The GPU is a “Turing refresh,” and will be a slightly upgraded version of the card that launched in January 2019. In addition to having double the memory, going from 6GB to 12GB of GDDR6 14Gb/s, the card will also reportedly offer slightly more CUDA cores as well, going from 1,920 in the OG card to 2,176. These additional cores effectively make the card an RTX 2060 Super, which was, and still is, a good midrange GPU, as long as you’re not trying to play Cyberpunk with ray tracing at 4K. One big change though is that it will supposedly have a narrower memory bus, going from 256-bit in the Super version to 192-bit in the new GPU. This reduction in bus width should have a significant impact on the card’s ray tracing performance and ability to run rasterized games at higher resolutions such as 1440p. This will likely make it mostly a 1080p rasterizing card with little chance of running RT in AAA games. The card will boast higher TDP than the Super too, sucking down 184w compared to just 175w.

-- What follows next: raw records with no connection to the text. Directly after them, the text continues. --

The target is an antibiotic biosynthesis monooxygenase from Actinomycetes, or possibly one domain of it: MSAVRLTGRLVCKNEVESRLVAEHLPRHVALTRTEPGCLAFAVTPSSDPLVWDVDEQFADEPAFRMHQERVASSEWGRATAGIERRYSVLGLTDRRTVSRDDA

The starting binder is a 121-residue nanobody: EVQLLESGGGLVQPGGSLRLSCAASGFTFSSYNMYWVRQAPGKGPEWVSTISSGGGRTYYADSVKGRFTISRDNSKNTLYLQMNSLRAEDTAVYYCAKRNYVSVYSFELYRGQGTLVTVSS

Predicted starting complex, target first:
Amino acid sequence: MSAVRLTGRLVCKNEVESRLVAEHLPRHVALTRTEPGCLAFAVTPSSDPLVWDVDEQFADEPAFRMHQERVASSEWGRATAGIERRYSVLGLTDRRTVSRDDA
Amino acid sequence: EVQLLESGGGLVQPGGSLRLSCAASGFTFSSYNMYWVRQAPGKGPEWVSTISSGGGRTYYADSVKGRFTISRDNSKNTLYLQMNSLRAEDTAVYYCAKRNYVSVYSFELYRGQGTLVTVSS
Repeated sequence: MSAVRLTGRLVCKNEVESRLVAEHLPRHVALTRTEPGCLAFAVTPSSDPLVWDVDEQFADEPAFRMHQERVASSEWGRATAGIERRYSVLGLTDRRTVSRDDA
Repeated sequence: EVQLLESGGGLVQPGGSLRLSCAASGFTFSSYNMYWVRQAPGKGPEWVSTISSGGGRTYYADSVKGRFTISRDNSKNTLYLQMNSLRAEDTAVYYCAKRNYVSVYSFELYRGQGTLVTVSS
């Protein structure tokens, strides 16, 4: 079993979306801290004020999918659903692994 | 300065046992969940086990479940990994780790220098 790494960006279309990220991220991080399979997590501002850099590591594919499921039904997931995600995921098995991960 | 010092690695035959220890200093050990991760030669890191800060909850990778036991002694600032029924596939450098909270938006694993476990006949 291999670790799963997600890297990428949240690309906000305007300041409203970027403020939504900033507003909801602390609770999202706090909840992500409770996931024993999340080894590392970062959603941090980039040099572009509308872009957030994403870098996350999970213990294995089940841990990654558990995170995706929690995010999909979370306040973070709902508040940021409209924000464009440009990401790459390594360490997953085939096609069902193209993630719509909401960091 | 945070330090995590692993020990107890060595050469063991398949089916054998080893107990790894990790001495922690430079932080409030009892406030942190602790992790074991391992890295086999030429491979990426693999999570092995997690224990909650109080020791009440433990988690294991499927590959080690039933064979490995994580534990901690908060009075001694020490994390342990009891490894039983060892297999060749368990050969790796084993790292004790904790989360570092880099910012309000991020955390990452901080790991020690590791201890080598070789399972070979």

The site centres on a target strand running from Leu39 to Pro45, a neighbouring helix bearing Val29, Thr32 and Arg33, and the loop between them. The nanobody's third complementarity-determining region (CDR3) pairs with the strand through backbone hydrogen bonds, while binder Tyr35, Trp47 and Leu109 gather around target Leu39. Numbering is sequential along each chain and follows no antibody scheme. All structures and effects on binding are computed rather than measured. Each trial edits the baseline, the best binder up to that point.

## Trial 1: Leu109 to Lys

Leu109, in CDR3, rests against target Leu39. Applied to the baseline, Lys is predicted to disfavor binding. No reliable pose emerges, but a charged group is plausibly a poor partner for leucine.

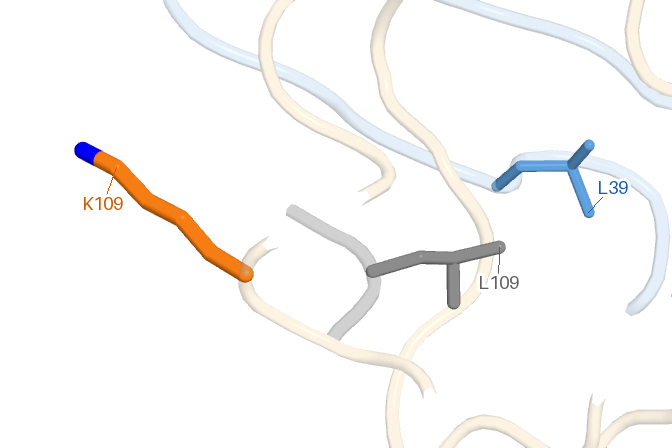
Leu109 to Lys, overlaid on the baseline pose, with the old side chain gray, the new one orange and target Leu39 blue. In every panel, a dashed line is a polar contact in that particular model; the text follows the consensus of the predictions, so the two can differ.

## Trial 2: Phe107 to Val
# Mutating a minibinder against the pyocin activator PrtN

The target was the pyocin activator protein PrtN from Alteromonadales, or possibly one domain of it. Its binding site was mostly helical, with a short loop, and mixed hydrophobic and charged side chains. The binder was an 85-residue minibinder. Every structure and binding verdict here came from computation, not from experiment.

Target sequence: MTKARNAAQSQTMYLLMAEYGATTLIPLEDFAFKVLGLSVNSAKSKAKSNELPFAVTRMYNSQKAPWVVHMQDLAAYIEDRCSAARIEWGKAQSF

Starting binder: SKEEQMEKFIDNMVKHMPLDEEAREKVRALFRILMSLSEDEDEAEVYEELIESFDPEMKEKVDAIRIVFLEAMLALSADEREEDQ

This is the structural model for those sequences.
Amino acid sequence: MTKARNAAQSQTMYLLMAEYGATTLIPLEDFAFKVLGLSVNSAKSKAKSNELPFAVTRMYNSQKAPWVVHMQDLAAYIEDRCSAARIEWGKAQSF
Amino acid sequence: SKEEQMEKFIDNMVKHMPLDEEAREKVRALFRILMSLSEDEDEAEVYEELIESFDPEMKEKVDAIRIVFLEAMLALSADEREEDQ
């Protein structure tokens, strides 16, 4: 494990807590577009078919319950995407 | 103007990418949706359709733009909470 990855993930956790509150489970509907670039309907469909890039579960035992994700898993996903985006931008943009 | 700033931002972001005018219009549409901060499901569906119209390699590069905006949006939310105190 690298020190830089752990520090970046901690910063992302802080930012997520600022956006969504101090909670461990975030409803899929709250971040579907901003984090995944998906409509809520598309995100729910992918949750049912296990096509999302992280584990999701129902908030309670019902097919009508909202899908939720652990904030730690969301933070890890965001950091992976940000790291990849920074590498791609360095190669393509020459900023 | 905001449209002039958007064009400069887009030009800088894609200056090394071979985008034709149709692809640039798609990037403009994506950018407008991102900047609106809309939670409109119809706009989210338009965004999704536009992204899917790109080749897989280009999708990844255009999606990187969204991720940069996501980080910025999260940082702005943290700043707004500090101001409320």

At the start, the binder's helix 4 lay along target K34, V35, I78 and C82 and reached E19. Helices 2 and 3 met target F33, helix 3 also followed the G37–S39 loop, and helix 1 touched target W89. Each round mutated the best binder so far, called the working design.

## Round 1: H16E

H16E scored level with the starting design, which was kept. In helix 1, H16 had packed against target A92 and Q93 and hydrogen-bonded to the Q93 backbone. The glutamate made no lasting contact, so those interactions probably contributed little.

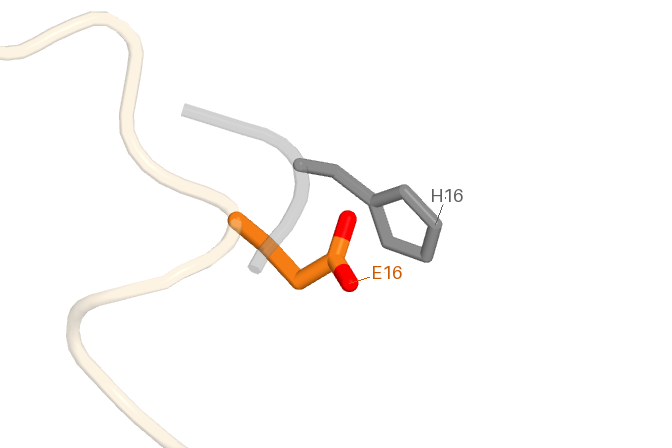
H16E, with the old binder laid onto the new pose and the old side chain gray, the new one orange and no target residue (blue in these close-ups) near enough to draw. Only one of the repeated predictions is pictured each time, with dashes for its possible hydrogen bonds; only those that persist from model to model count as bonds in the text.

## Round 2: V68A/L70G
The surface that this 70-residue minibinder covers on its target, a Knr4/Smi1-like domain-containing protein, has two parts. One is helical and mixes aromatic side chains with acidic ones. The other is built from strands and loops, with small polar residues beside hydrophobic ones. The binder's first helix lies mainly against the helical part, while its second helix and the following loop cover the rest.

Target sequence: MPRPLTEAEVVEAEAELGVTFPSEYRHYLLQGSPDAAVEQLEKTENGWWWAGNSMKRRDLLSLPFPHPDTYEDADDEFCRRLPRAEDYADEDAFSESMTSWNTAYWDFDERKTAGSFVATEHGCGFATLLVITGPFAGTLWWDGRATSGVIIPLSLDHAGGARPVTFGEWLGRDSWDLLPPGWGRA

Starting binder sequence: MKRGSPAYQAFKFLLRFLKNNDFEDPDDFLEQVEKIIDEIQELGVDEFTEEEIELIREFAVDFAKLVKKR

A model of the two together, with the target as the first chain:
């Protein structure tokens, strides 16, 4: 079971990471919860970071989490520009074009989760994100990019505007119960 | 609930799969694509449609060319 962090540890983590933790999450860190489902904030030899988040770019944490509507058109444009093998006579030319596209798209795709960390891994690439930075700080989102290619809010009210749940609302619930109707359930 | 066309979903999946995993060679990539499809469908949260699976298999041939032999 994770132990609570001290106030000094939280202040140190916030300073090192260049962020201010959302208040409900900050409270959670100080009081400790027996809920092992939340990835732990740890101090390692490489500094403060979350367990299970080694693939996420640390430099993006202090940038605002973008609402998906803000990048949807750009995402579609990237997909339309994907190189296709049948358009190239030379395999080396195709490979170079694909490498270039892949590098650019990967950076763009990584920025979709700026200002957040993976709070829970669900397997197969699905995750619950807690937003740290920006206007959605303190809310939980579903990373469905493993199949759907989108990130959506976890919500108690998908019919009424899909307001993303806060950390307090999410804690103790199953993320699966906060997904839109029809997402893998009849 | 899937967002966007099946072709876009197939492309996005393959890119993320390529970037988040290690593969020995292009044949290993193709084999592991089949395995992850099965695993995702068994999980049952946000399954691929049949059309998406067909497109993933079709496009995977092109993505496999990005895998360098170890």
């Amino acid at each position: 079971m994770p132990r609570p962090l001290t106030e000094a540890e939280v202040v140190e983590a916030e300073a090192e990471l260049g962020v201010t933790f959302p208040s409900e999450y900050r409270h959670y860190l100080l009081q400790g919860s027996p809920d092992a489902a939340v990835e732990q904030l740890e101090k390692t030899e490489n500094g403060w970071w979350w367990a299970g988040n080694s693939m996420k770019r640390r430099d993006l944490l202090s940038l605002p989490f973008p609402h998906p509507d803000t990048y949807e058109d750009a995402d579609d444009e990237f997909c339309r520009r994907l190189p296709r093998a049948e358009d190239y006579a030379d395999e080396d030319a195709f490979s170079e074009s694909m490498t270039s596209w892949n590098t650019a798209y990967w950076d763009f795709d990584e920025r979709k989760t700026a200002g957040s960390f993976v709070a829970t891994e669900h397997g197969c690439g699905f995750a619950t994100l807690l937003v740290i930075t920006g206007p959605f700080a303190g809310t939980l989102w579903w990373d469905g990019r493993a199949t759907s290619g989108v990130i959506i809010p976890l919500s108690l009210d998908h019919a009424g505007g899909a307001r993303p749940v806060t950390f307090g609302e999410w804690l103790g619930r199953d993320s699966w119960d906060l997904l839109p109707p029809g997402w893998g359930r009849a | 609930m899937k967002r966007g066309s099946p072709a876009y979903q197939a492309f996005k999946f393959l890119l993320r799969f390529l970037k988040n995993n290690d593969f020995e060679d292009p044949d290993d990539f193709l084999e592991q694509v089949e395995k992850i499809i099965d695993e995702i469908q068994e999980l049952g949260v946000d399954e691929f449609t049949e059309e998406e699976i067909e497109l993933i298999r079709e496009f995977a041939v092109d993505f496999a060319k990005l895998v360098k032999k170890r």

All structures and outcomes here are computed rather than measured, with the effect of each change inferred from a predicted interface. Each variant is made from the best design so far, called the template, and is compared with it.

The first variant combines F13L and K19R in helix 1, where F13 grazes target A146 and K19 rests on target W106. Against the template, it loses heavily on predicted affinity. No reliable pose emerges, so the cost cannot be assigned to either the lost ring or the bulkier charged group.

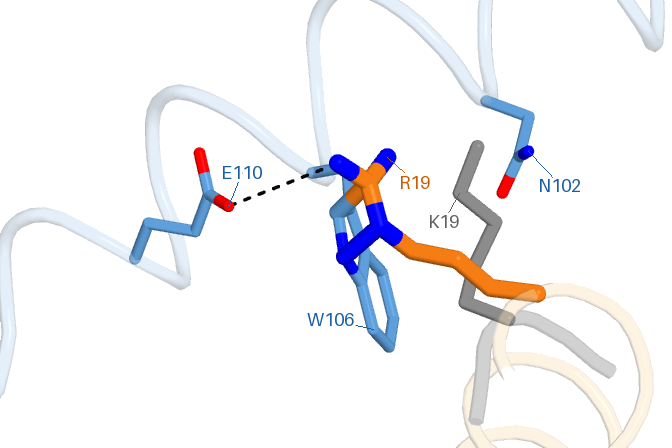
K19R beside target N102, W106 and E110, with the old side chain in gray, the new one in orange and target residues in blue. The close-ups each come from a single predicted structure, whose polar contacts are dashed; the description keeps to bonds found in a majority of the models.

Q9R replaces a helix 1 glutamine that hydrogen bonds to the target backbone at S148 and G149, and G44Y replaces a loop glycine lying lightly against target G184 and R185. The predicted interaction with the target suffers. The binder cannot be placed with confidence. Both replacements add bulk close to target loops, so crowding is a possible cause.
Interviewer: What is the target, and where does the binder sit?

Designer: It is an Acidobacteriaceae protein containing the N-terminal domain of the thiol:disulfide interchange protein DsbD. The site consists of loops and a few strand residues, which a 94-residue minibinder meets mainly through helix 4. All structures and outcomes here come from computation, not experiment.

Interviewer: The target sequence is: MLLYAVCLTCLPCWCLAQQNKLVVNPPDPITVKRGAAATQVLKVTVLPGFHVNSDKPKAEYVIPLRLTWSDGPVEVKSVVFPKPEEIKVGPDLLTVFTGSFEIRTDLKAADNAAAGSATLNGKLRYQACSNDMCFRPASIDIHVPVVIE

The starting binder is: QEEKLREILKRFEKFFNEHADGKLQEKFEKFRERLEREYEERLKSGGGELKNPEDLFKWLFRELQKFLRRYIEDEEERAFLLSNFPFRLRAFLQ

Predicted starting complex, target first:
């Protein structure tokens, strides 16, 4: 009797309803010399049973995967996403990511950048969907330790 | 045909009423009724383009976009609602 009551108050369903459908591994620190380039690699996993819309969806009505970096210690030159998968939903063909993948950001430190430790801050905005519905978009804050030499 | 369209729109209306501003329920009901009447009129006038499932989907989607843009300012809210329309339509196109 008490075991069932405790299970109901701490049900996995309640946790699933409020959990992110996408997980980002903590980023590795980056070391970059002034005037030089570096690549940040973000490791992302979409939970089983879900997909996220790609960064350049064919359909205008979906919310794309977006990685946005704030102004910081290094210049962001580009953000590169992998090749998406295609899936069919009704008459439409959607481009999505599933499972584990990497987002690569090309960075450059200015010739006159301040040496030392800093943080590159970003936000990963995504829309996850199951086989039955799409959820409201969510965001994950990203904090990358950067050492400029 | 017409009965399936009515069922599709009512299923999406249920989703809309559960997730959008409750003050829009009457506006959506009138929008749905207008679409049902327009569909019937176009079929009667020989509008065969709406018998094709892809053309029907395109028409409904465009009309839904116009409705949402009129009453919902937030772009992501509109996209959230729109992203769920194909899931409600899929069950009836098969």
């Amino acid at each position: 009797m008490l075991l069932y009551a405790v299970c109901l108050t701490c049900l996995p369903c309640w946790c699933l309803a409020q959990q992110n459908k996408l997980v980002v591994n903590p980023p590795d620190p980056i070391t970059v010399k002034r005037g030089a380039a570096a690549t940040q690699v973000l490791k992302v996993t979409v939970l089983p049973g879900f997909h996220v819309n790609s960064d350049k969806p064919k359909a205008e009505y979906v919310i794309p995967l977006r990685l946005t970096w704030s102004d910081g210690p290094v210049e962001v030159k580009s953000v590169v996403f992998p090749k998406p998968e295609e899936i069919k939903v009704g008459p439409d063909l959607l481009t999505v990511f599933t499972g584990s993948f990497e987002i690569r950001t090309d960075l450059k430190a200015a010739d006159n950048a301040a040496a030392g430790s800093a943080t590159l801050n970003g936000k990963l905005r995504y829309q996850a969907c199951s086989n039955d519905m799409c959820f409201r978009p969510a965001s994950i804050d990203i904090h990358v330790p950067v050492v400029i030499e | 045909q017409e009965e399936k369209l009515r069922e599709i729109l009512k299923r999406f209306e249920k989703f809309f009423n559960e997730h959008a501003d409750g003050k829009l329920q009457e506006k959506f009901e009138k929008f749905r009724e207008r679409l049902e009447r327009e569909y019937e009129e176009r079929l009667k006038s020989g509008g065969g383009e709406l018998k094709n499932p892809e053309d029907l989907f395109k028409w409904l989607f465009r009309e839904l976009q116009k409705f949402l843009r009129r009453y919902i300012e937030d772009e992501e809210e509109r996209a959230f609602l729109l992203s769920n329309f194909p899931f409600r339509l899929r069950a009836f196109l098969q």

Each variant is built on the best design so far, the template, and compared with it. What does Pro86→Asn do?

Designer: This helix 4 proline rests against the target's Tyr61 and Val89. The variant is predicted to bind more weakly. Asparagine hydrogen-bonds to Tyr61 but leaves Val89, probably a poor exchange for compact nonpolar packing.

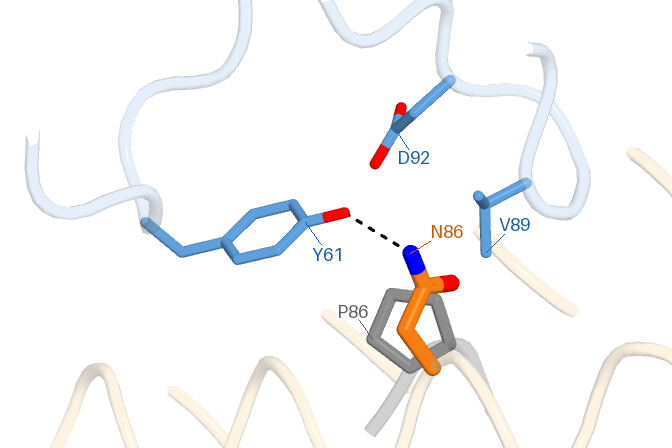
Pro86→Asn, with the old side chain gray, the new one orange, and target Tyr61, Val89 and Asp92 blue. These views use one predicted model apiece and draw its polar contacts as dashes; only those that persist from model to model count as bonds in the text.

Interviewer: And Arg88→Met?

Regarding the question of why Nvidia would choose to launch an “old” GPU now, the reasoning seems to be twofold: it thinks it will be a card that gamers can actually purchase (imagine that!), and it will be easy to produce as well. Hitting up TSMC’s 12nm node means there’s not much competition for wafers at this time, and according to Tom’s Hardware the card’s lowly 33.06 MH/S Ethereum hash rate is so low that miners won’t even bother. That’s a third lower than an RTX 3060’s hash rate, so it’s possible miners just might pass this one by. However, if the past has taught us anything it’s that even if miners skip it (they probably won’t) there’s still bots to contend with, so we’re skeptical of the notion that any GPU could have widespread availability here in 2021.
The card is rumored to be priced at $300, which would aim it directly at the underwhelming Radeon RX 6600, which has an MSRP of $329. Gigabyte already accidentally leaked the existence of four models in an EEC posting previously, so it’s possible this new GPU will only be made by Nvidia’s partners, instead of the company producing its own Founder’s Edition boards. The GPU is supposed to launch on December 7th, so watch this space.